Scottish soft drink producer

A.G. Barr p.l.c., commonly known as Barr's, is a soft drink and energy drink manufacturer based in Cumbernauld, Scotland. It is widely known for manufacturing the drink Irn-Bru. The company is listed on the London Stock Exchange (LSE) and is a constituent of the FTSE 250 Index.

== History ==
The company was founded in 1875 by Robert Barr in Falkirk. In 1887, his son, Robert Fulton Barr, set up a division of the original company in Glasgow, which had a much larger population. In 1892 the Glasgow branch passed to Andrew Greig Barr (where the name A.G. Barr comes from), a brother of the branch's founder. In 1899, they soft launched Irn-Bru, eventually launching it in 1901. The Falkirk and Glasgow divisions merged in 1959, and the company was listed on the London Stock Exchange in 1965.

In 1972, A.G. Barr acquired the Tizer brand. In 2001 the company acquired Findlays Mineral Water which is sourced in the Lammermuir Hills.
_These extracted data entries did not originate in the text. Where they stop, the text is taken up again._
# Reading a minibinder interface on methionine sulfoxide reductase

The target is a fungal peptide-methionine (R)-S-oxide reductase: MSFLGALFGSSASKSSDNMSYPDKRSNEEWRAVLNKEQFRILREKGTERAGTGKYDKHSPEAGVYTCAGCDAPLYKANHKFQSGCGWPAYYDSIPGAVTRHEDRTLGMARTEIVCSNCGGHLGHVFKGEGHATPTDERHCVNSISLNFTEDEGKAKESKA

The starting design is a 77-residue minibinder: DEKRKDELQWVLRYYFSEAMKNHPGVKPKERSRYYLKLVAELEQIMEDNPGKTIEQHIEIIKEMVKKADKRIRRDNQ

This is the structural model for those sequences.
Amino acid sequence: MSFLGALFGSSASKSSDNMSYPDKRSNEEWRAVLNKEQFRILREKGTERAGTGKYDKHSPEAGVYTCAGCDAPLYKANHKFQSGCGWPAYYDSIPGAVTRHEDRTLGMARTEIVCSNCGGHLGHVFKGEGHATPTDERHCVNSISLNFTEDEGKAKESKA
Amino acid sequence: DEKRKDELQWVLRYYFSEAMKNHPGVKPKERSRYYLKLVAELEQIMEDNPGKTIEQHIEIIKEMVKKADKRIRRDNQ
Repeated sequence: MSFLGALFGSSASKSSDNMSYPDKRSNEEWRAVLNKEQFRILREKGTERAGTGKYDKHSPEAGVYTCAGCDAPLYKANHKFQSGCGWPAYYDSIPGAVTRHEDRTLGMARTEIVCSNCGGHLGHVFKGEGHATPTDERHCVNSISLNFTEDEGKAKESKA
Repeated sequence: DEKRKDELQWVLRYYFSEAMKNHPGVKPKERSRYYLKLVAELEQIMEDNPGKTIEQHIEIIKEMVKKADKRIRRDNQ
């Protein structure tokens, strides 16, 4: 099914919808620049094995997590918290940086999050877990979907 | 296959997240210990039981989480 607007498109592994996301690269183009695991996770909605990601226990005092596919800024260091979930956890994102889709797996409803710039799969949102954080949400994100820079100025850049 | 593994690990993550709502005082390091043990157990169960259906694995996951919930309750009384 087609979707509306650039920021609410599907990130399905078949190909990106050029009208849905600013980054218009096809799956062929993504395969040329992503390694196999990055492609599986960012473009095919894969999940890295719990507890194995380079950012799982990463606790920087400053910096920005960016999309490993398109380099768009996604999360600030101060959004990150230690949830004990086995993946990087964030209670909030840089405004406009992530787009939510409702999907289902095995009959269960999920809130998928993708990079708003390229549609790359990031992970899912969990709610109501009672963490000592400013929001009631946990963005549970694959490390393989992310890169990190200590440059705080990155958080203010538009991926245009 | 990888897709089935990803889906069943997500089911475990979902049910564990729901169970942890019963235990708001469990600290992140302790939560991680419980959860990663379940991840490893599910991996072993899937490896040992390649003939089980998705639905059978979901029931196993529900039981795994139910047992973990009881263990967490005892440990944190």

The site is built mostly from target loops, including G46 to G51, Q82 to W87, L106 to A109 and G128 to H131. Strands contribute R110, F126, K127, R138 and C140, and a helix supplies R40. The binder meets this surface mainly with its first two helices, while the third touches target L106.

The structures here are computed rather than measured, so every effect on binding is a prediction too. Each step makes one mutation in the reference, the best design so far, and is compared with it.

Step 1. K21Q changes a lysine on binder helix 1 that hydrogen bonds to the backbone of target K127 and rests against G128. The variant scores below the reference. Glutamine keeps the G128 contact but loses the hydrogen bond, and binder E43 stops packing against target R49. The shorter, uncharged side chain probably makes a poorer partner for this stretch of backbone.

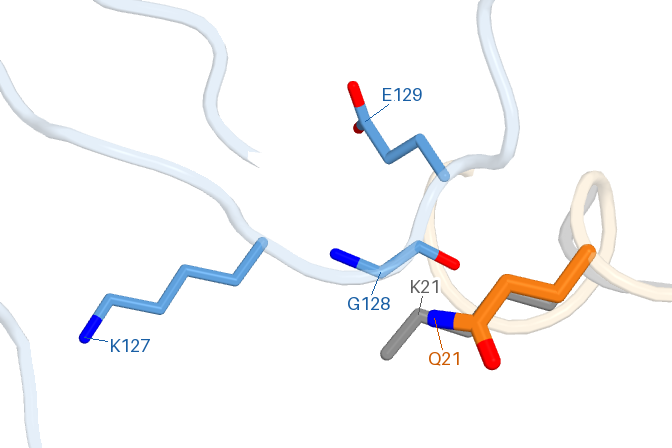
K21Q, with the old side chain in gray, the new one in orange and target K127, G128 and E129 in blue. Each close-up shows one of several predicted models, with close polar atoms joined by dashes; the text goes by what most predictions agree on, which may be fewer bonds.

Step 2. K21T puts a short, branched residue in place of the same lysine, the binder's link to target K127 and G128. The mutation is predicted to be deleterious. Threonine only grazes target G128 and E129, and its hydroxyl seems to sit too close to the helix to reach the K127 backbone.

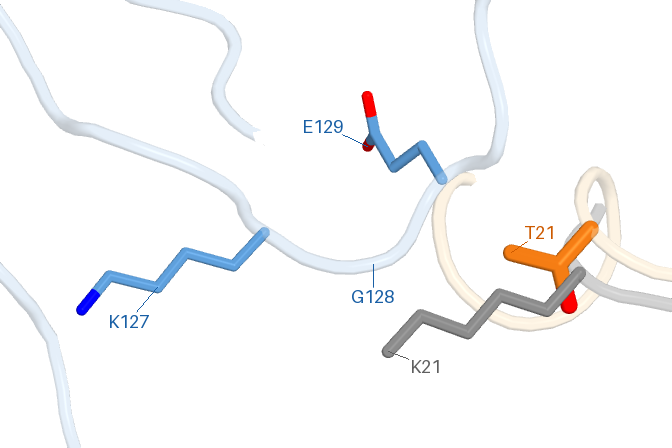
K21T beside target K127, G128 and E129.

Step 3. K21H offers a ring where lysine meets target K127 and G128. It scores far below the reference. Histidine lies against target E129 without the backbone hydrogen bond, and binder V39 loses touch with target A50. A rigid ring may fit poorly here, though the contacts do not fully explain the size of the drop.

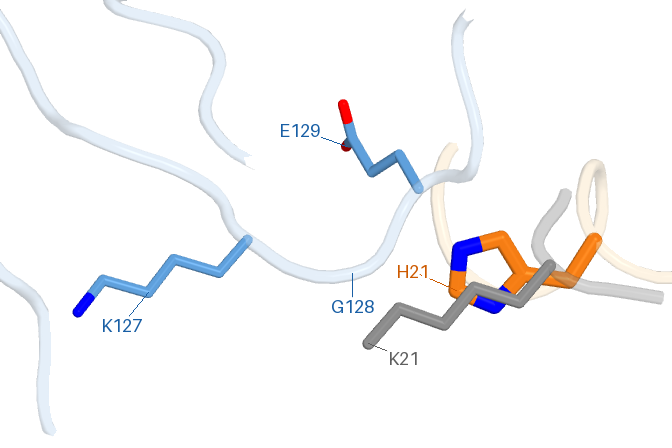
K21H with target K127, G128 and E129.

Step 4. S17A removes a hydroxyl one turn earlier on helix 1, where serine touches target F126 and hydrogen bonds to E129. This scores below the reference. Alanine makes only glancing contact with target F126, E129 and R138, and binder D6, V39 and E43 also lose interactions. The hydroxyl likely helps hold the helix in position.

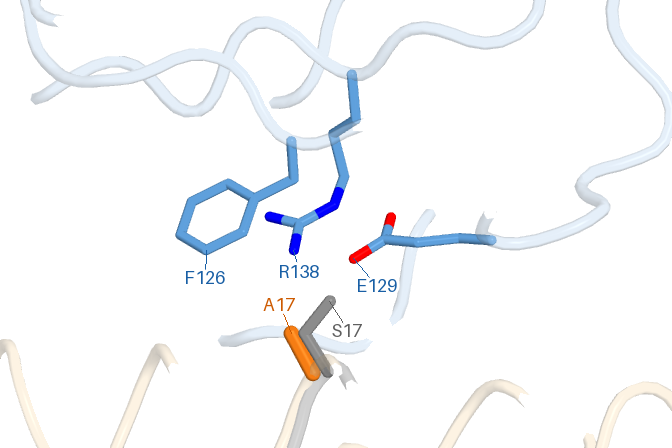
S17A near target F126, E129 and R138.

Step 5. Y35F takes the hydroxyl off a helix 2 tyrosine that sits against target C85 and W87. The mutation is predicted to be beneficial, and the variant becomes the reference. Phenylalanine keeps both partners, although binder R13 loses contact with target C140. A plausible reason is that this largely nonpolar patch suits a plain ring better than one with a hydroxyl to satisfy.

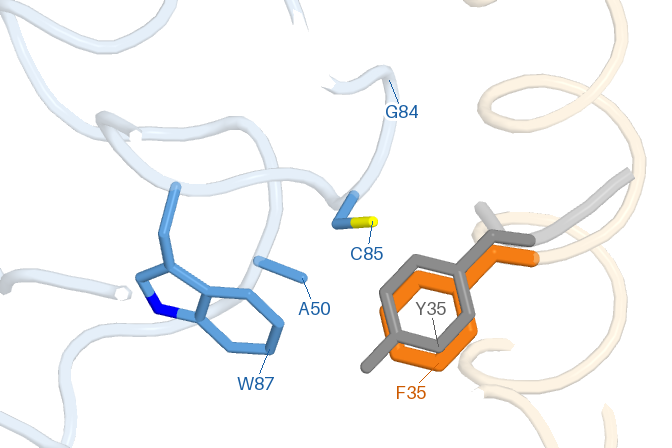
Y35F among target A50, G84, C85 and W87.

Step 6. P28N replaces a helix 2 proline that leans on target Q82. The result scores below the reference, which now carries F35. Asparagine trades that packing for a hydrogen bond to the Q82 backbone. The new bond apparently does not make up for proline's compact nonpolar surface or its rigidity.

In 2002, Roger White joined A.G. Barr as managing director, and in 2004 became the first chief executive from outside the Barr family.

The company acquired Forfar-based Strathmore Mineral Water in May 2006. The Irn-Bru 32 energy drink variant was launched in 2006. In 2008, the company purchased the Taut sports drink range, and exotic fruit drink company Rubicon. In 2007 A.G. Barr began production and distribution of Rockstar Energy for the United Kingdom and Republic of Ireland. This contract was terminated in 2020, following the acquisition by PepsiCo. In November 2012, the company agreed to merge with Britvic, which produces drinks like J_{2}O, Tango and Robinsons, as well as holding the authority to produce Pepsi for the UK market, to create one of Europe's largest soft drinks companies. The merger was abandoned in July 2013.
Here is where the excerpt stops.